Weber Alexander E, Alluri Ram K, Makhni Eric C, Bolia Ioanna K, Mayer Eric N, Harris Joshua D, Nho Shane J
USC Epstein Family Center for Sports Medicine at Keck Medicine of USC, Los Angeles, CA, USA.
Division of Sports Medicine, Department of Orthopedic Surgery, Henry Ford Health System, Detroit, MI, USA.
Hip Pelvis. 2020 Mar;32(1):42-49. doi: 10.5371/hp.2020.32.1.42. Epub 2020 Feb 26.
To identify potential differences in interportal capsulotomy size and cross-sectional area (CSA) using the anterolateral portal (ALP) and either the: (i) standard anterior portal (SAP) or (ii) modified anterior portal (MAP).
Ten cadaveric hemi pelvis specimens were included. A standard arthroscopic ALP was created. Hips were randomized to SAP (n=5) or MAP (n=5) groups. The spinal needle was placed at the center of the anterior triangle or directly adjacent to the ALP in the SAP and MAP groups, respectively. A capsulotomy was created by inserting the knife through the SAP or MAP. The length and width of each capsulotomy was measured using digital calipers under direct visualization. The CSA and length of the capsulotomy as a percentage of total iliofemoral ligament (IFL) side-to-side width were calculated.
There were no differences in mean cadaveric age, weight or IFL dimensions between the groups. Capsulotomy CSA was significantly larger in the SAP group compared with the MAP group (SAP 2.16±0.64 cm vs. MAP 0.65±0.17 cm, =0.008). Capsulotomy length as a percentage of total IFL width was significantly longer in the SAP group compared with the MAP group (SAP 74.2±14.1% vs.
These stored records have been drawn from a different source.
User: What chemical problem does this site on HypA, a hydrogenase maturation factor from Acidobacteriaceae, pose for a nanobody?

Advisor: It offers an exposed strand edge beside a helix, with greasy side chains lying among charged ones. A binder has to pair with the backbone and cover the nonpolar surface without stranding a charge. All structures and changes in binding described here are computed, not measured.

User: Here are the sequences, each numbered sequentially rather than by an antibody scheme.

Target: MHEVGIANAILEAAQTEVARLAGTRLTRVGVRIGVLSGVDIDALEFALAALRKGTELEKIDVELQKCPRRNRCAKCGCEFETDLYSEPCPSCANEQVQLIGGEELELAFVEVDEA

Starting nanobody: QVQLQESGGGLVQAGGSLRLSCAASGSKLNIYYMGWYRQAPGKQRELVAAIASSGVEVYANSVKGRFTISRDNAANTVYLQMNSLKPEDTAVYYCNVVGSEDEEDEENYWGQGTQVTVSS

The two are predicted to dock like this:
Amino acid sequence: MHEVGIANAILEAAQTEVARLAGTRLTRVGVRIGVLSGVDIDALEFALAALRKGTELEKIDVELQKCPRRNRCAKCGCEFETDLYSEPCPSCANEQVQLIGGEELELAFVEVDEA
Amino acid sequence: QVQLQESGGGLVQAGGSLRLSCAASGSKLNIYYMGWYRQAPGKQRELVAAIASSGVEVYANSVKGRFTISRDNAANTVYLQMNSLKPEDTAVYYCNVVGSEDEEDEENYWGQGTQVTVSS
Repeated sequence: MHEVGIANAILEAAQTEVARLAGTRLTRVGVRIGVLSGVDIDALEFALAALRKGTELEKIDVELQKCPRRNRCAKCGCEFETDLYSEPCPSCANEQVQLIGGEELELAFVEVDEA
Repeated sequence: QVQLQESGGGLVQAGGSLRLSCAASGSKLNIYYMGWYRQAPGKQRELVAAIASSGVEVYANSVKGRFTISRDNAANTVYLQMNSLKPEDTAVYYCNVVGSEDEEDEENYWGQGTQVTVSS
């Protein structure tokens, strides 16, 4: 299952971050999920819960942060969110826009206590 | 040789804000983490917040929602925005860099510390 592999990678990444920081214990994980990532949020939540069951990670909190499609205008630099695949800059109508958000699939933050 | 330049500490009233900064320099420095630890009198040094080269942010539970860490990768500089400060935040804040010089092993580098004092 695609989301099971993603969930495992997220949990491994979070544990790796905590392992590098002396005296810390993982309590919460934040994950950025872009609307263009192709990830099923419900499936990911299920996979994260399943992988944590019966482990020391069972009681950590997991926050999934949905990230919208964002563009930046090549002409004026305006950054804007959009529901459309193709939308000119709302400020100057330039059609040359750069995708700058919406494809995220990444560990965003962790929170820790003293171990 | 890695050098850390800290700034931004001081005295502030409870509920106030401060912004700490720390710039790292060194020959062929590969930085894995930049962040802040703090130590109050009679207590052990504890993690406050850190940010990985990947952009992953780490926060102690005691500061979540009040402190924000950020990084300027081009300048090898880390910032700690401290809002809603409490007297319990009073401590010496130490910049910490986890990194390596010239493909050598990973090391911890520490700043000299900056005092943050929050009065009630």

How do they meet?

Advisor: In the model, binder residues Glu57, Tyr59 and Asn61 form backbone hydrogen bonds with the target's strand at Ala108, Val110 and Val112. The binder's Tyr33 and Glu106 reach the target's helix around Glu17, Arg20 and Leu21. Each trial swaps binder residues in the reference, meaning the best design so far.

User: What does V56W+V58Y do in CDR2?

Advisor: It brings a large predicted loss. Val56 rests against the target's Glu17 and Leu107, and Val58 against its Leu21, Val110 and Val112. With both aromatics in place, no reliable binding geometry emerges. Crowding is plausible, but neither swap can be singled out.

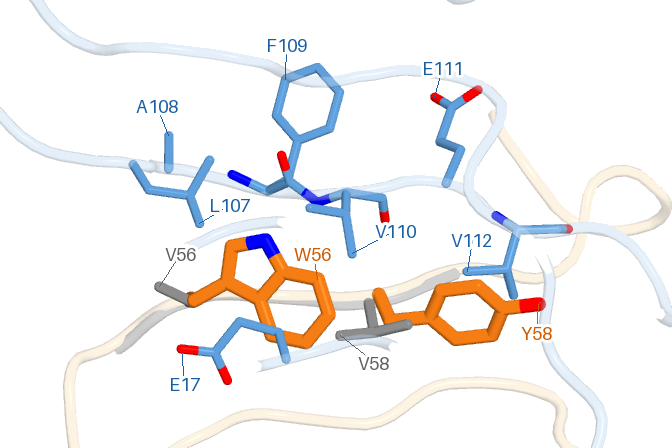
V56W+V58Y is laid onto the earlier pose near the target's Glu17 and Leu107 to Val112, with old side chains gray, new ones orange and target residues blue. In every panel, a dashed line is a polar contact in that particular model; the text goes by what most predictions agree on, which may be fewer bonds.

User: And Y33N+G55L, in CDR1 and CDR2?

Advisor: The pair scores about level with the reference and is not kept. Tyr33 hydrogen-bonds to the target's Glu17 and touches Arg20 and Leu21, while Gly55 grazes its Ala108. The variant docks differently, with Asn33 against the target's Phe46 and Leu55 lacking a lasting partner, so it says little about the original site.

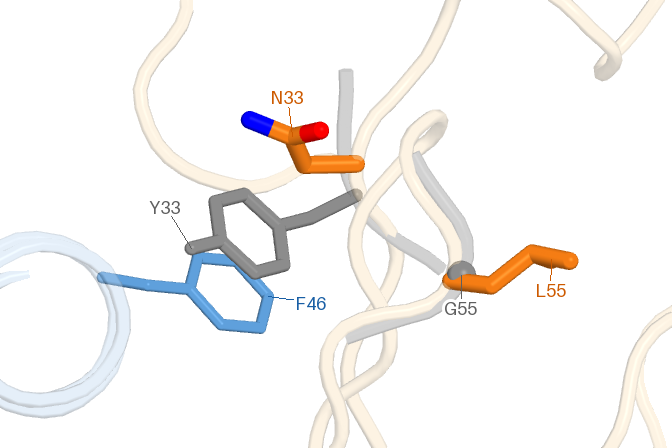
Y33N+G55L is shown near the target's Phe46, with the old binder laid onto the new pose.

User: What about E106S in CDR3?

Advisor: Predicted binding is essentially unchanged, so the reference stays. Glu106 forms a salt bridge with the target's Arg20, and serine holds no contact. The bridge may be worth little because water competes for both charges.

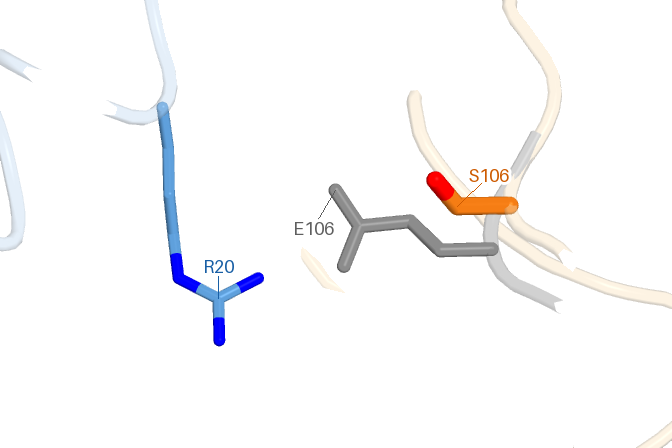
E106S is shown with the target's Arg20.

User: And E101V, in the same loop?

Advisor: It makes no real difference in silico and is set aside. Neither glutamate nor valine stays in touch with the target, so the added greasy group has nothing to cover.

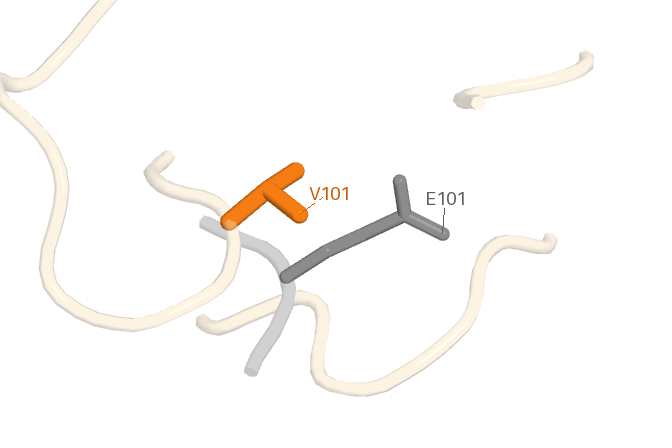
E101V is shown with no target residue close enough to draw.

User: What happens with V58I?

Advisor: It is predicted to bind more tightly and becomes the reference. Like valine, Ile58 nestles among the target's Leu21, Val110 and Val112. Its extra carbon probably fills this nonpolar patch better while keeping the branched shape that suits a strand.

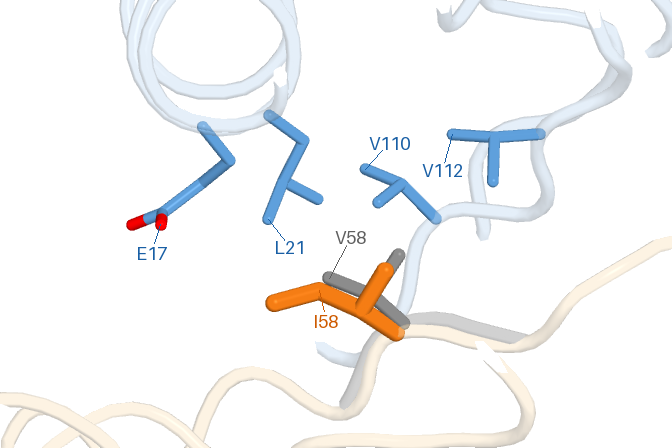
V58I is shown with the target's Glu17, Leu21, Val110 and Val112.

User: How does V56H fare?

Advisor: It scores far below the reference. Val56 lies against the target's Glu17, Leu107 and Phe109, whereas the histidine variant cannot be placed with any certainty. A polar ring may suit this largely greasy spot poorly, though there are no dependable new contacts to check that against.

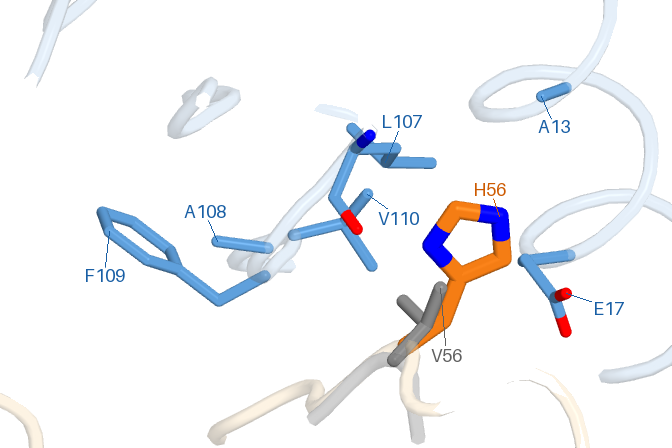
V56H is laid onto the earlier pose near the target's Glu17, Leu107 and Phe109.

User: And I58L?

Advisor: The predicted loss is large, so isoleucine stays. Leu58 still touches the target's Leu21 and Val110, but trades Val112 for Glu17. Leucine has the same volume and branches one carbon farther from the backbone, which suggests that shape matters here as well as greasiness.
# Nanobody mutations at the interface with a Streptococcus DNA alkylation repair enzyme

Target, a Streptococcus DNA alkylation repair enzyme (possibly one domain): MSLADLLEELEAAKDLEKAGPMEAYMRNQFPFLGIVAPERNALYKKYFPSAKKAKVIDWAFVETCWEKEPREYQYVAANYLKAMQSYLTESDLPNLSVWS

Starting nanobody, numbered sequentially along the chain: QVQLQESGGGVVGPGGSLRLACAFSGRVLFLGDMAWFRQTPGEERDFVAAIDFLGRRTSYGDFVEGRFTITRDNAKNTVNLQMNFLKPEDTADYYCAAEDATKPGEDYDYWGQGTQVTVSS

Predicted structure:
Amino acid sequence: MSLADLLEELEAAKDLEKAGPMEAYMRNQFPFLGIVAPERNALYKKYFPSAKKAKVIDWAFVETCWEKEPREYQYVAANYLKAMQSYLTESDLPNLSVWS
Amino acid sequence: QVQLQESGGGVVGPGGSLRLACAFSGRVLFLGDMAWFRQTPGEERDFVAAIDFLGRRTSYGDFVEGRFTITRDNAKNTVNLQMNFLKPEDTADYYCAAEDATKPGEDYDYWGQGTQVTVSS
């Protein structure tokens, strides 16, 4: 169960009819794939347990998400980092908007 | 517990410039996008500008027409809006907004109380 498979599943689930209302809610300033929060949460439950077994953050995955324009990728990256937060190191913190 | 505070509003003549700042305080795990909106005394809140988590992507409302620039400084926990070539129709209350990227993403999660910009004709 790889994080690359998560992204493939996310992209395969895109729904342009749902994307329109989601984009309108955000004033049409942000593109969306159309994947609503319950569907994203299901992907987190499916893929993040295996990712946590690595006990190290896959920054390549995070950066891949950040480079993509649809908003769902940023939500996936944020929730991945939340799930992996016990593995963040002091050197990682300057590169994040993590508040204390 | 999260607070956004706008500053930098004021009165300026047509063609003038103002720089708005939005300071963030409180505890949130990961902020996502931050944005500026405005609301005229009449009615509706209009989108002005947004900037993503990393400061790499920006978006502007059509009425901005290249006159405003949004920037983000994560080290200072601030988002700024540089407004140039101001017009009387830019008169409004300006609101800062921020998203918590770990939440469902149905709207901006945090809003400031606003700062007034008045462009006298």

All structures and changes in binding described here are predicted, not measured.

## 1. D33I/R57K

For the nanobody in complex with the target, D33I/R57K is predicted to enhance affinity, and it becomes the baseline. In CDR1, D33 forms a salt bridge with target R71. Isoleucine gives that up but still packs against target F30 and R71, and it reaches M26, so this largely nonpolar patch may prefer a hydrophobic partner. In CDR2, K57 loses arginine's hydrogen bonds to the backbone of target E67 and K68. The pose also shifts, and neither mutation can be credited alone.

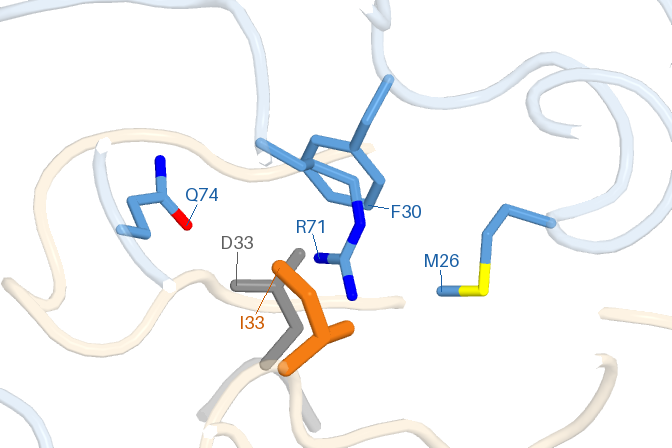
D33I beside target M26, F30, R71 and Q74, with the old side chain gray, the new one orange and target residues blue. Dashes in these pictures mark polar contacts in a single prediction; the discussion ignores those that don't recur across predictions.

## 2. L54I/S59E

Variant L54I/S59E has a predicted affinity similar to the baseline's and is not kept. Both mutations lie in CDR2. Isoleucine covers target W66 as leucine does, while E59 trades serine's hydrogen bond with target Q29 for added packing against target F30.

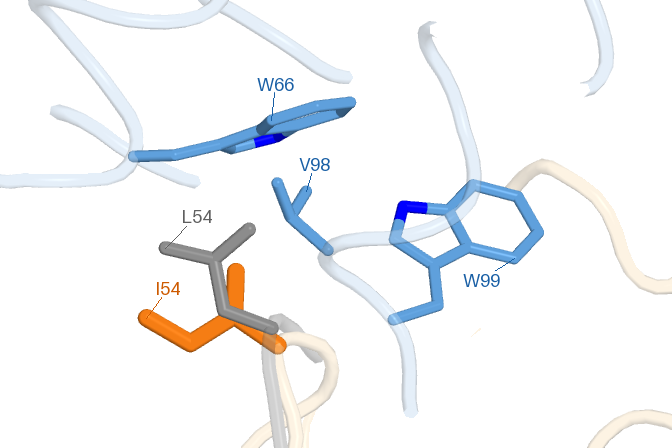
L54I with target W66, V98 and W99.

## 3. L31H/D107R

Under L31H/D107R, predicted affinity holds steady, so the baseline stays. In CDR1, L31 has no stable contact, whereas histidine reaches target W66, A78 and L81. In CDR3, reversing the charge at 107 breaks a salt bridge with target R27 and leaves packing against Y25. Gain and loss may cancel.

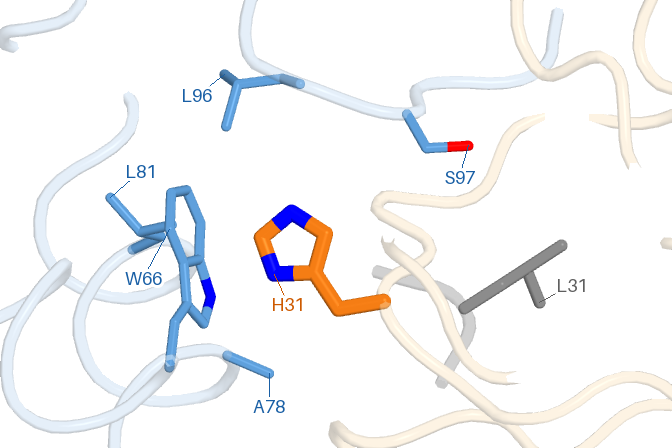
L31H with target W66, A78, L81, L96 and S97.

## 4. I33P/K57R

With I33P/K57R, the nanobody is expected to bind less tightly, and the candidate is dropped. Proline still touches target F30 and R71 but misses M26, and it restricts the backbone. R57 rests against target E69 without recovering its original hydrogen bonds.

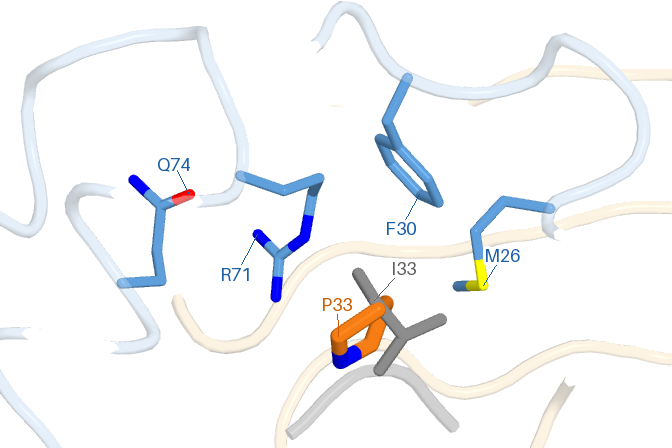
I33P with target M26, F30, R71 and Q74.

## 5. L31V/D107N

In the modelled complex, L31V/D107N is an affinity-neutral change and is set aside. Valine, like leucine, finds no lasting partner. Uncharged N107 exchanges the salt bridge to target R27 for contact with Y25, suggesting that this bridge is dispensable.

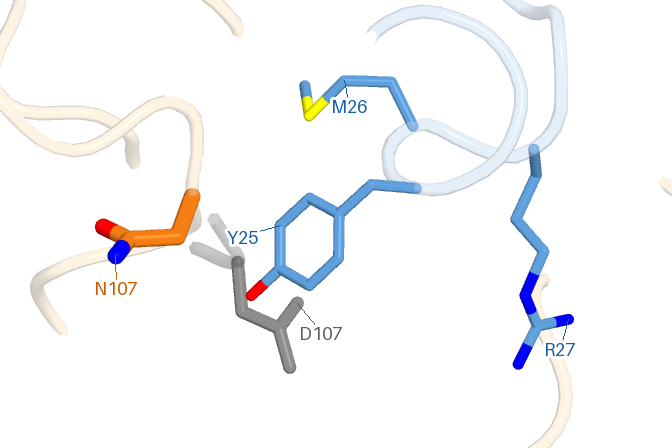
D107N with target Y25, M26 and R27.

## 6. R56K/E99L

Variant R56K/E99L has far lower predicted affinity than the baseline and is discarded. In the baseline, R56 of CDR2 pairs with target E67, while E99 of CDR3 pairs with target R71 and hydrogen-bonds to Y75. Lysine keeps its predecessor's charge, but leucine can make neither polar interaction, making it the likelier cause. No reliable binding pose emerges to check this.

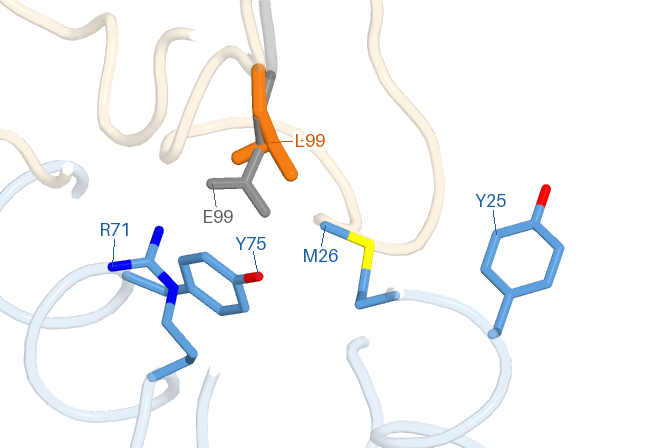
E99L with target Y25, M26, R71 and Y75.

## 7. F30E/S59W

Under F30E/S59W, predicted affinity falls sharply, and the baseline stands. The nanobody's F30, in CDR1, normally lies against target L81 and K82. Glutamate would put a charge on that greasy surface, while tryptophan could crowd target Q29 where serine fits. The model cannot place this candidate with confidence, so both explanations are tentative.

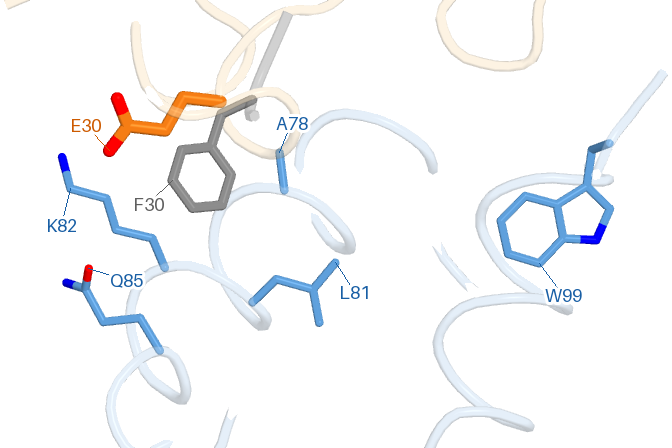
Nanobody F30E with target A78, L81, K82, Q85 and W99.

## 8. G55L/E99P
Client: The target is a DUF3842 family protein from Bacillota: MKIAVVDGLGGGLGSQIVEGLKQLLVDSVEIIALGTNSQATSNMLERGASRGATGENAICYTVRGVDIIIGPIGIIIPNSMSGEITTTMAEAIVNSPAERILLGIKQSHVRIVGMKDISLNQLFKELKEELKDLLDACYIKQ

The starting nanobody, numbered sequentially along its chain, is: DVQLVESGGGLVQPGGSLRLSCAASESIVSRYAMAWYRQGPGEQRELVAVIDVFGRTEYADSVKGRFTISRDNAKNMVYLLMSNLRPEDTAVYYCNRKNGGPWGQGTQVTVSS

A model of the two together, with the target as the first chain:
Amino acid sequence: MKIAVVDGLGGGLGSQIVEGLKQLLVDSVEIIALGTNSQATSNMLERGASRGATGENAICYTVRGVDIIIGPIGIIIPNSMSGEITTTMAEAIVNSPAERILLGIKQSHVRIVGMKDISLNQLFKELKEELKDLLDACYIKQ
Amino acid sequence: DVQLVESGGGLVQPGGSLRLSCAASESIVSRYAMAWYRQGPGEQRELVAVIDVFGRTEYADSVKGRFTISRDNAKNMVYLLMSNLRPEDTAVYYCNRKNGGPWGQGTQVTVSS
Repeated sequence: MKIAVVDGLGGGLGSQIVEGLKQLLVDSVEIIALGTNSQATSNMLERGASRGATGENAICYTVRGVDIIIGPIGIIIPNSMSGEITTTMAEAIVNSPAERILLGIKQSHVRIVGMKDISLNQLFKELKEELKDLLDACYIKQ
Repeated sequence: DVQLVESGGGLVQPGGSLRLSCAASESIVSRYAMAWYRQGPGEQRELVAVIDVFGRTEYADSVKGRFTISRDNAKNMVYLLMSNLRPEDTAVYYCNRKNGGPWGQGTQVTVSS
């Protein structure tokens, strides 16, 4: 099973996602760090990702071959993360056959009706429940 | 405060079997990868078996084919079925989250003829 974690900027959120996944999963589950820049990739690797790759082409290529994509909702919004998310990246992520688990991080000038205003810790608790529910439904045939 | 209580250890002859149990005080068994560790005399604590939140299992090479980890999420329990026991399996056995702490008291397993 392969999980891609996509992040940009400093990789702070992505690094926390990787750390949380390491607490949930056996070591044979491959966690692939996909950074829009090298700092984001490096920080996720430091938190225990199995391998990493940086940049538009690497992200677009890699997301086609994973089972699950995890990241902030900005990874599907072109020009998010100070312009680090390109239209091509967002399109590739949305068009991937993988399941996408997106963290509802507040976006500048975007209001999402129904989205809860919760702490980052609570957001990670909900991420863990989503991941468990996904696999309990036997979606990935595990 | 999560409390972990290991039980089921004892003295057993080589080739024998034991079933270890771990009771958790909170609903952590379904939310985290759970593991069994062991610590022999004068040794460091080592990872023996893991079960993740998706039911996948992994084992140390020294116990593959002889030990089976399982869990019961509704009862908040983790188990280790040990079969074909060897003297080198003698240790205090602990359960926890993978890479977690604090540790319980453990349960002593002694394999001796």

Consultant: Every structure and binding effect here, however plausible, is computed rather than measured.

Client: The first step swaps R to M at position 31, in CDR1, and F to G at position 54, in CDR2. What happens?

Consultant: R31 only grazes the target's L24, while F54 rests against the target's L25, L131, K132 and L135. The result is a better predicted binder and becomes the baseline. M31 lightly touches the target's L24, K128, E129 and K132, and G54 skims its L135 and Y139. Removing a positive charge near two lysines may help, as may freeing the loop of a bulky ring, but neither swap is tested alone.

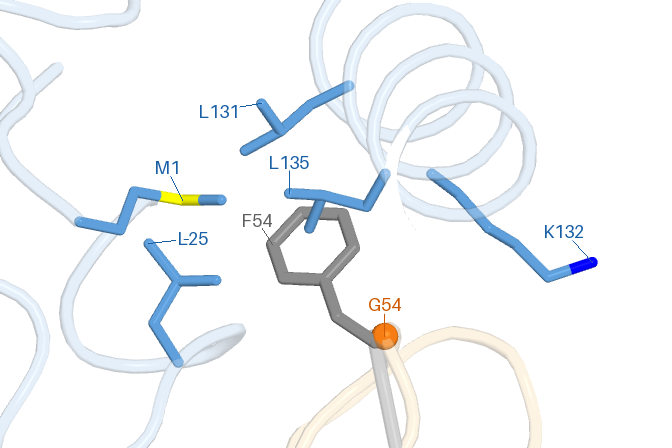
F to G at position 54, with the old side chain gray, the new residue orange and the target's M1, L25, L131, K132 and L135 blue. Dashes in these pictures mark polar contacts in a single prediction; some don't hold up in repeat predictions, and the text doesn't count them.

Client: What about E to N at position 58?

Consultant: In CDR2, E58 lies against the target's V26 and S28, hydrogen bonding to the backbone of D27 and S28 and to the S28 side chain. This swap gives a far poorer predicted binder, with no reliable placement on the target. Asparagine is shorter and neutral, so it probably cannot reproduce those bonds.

MAP 32.4±3.7%, =0.008).
The CSA of the capsulotomy and the percentage of the total IFL width disrupted are significantly smaller when the interportal capsulotomy is performed between the ALP and MAP portals, compared to the one created between the ALP and SAP. Surgeons should be aware of this fact when performing hip arthroscopy.
使用前外侧入路(ALP)和以下两种入路之一,确定髋臼切迹大小和横截面积(CSA)的潜在差异:(i)标准前入路(SAP)或(ii)改良前入路(MAP)。
纳入10个尸体半骨盆标本。建立标准关节镜下ALP。将髋关节随机分为SAP组(n = 5)或MAP组(n = 5)。在SAP组和MAP组中,分别将脊椎穿刺针置于前三角中心或紧邻ALP处。通过将刀插入SAP或MAP进行髋臼切迹切开。在直视下使用数字卡尺测量每个髋臼切迹的长度和宽度。计算髋臼切迹的CSA以及髋臼切迹长度占股髂韧带(IFL)左右宽度的百分比。
两组之间的平均尸体年龄、体重或IFL尺寸无差异。与MAP组相比,SAP组的髋臼切迹CSA显著更大(SAP 2.16±0.64 cm对MAP 0.65±0.17 cm,P = 0.008)。与MAP组相比,SAP组中髋臼切迹长度占IFL总宽度的百分比显著更长(SAP 74.2±14.1%对MAP 32.4±3.7%,P = 0.008)。
与在ALP和SAP之间创建的髋臼切迹相比,当在ALP和MAP入路之间进行髋臼切迹切开时,髋臼切迹的CSA以及IFL总宽度中断的百分比显著更小。外科医生在进行髋关节镜检查时应注意这一事实。